[Saved data entries]
--- START ---

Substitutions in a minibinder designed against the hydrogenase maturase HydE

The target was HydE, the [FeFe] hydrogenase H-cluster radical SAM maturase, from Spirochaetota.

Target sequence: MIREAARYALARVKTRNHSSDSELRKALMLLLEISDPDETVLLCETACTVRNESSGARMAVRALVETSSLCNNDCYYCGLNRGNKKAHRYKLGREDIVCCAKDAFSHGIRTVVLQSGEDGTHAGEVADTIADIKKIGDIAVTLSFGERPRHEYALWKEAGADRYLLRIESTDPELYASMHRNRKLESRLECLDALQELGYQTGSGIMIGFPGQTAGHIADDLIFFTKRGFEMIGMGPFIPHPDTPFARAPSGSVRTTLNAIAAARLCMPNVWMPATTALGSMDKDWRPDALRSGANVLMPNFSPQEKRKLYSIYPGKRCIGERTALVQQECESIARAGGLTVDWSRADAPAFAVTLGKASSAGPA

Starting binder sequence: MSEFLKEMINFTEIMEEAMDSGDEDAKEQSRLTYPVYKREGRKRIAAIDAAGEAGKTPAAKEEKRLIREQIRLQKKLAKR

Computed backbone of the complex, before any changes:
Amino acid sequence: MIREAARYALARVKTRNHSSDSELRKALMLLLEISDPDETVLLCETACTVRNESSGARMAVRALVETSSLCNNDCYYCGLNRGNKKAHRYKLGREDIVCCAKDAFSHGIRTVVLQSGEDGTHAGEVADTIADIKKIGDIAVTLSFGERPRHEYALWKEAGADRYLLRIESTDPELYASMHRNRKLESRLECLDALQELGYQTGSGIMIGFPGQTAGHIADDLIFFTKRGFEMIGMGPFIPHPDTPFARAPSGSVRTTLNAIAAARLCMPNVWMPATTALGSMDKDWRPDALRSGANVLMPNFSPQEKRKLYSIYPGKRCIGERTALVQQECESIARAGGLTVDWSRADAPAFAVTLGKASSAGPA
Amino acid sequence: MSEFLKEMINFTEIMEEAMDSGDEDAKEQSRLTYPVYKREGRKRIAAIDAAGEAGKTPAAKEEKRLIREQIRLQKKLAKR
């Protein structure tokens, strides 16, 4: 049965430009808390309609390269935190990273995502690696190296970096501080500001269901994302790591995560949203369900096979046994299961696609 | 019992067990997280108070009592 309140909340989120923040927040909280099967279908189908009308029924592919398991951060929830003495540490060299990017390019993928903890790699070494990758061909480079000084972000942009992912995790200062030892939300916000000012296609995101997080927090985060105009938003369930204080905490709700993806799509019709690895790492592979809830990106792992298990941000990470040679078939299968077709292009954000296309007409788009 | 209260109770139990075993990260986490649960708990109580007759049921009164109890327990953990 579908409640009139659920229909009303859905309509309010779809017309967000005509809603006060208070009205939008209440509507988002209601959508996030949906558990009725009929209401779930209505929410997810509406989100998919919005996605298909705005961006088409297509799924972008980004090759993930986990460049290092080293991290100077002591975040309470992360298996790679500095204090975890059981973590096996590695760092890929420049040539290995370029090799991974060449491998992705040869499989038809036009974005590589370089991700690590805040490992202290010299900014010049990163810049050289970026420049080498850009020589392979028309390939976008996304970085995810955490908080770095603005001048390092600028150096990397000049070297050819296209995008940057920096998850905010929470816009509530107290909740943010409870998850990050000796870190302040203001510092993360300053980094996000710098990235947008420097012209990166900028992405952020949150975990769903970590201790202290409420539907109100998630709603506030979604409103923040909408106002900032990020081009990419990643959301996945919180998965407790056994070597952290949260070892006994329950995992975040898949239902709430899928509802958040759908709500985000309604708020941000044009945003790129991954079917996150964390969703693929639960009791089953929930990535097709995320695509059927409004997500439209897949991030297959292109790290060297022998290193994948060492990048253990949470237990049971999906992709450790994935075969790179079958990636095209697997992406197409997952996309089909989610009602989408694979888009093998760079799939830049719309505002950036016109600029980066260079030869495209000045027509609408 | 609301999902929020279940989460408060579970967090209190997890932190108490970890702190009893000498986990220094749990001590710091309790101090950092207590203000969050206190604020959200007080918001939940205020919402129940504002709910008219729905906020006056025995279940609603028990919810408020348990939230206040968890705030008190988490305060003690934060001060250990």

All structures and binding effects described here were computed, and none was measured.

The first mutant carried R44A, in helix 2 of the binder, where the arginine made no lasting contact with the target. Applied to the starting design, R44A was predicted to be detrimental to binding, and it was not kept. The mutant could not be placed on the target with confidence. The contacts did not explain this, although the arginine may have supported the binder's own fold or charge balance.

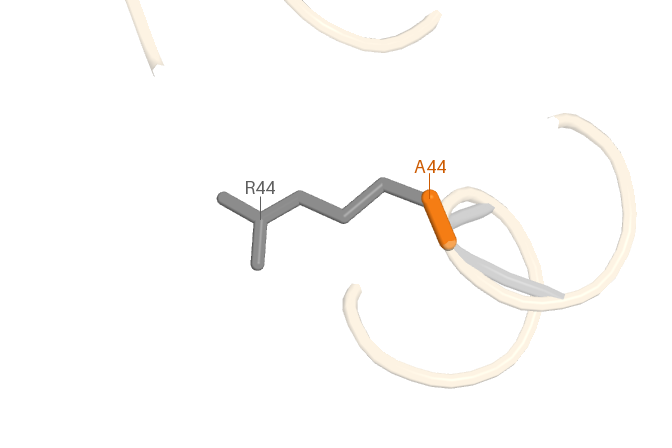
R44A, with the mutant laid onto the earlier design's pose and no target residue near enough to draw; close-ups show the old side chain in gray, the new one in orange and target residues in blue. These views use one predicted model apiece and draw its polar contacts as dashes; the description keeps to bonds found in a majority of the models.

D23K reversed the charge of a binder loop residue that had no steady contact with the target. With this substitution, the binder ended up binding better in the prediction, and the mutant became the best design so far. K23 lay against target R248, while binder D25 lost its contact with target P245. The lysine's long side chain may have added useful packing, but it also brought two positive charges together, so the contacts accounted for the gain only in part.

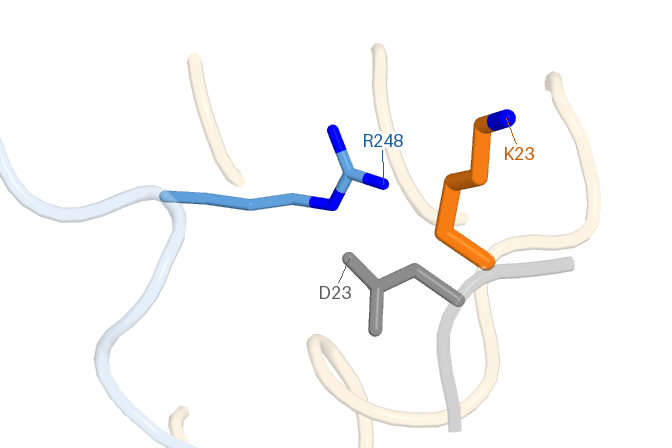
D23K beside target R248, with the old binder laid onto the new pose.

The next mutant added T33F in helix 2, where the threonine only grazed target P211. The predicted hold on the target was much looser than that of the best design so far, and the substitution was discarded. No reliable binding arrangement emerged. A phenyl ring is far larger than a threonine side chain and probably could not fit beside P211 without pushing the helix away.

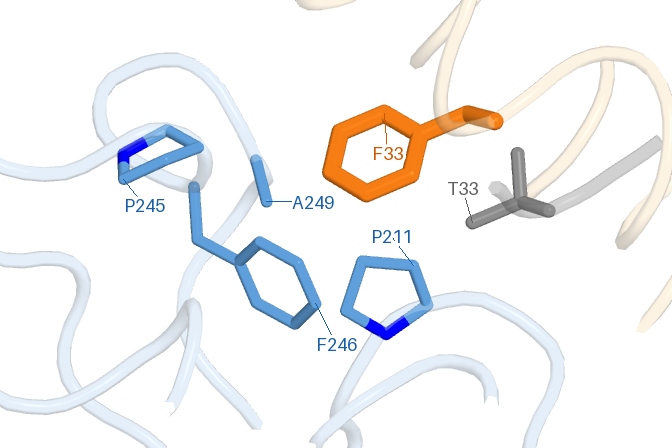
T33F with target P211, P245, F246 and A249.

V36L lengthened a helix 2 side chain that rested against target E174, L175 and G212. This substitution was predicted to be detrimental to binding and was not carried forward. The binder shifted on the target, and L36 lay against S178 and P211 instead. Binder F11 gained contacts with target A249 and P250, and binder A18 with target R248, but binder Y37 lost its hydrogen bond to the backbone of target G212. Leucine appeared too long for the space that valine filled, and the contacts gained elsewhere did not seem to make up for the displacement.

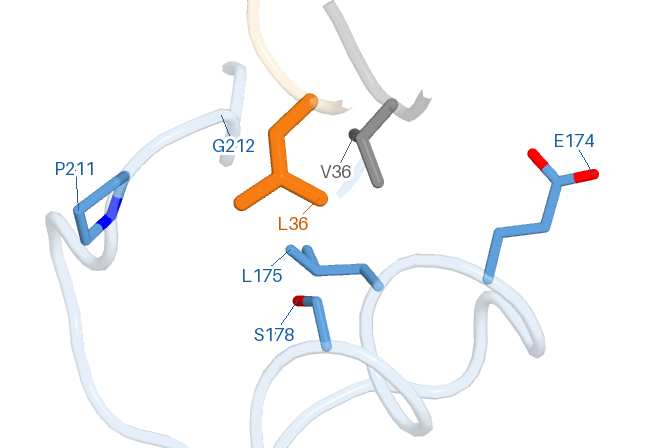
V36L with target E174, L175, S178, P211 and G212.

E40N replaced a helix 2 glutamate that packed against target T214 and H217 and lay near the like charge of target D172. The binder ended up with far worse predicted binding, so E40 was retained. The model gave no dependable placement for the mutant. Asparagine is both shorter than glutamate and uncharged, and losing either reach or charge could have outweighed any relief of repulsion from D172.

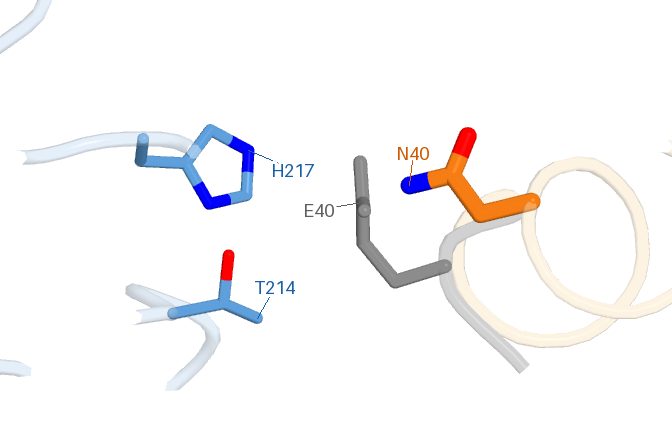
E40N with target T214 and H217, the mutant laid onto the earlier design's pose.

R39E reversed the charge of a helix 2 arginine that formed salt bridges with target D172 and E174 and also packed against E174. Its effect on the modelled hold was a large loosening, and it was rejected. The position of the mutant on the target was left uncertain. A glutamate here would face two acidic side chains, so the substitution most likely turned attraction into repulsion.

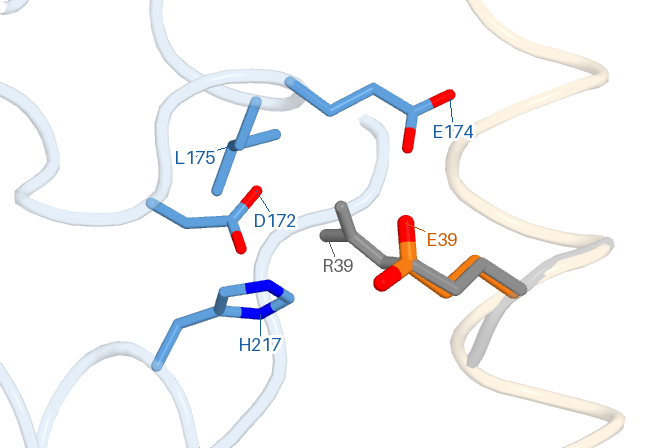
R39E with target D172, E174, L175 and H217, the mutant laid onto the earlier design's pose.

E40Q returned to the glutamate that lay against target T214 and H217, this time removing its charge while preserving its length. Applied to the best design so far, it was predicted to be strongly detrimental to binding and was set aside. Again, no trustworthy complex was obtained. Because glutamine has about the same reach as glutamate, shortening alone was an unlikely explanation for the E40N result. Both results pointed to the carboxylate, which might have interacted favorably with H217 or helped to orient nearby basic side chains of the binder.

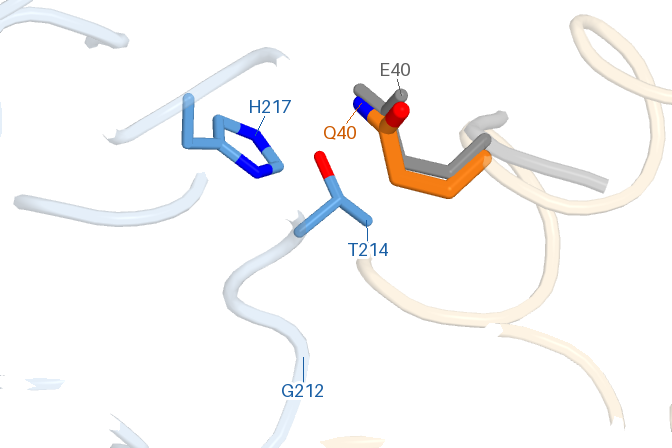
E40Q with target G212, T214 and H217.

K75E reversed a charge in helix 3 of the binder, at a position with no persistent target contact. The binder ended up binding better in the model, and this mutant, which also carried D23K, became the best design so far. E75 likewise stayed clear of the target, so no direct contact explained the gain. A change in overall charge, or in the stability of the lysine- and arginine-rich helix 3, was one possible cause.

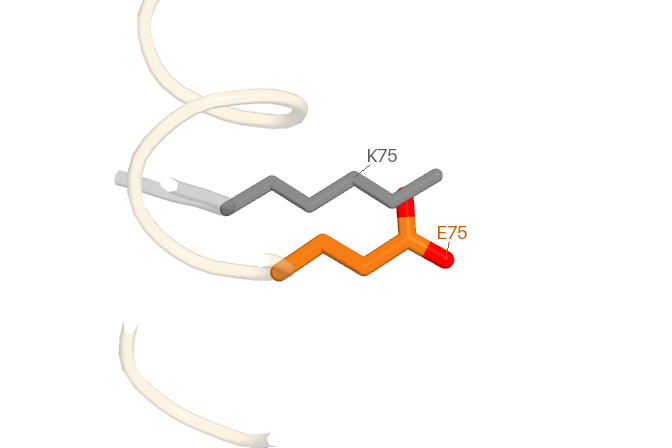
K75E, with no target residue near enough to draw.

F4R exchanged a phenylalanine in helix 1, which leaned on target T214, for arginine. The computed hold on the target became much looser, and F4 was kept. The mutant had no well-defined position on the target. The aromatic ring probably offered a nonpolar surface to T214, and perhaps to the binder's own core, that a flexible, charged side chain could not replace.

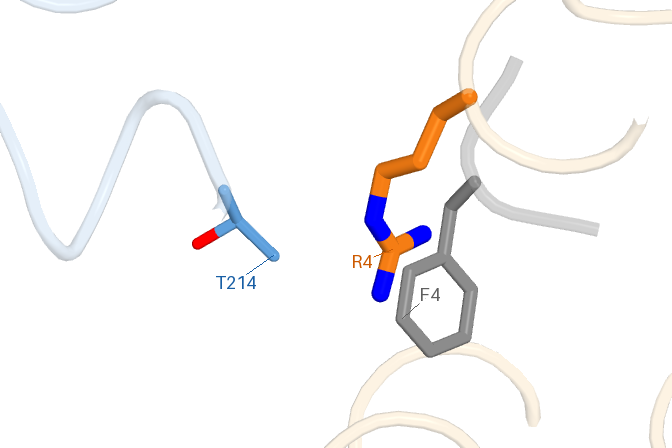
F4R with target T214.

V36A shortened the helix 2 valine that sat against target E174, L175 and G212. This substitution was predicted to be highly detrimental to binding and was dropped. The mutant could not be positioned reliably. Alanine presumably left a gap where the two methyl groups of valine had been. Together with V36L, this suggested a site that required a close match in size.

--- END ---

[Task prompt] Above are some records; quote exactly and only the lines that begin at the line containing "The first mutant" and stop after the line containing "D23K beside target", leaving out the pictures.

[Exercise output]
The first mutant carried R44A, in helix 2 of the binder, where the arginine made no lasting contact with the target. Applied to the starting design, R44A was predicted to be detrimental to binding, and it was not kept. The mutant could not be placed on the target with confidence. The contacts did not explain this, although the arginine may have supported the binder's own fold or charge balance.

R44A, with the mutant laid onto the earlier design's pose and no target residue near enough to draw; close-ups show the old side chain in gray, the new one in orange and target residues in blue. These views use one predicted model apiece and draw its polar contacts as dashes; the description keeps to bonds found in a majority of the models.

D23K reversed the charge of a binder loop residue that had no steady contact with the target. With this substitution, the binder ended up binding better in the prediction, and the mutant became the best design so far. K23 lay against target R248, while binder D25 lost its contact with target P245. The lysine's long side chain may have added useful packing, but it also brought two positive charges together, so the contacts accounted for the gain only in part.

D23K beside target R248, with the old binder laid onto the new pose.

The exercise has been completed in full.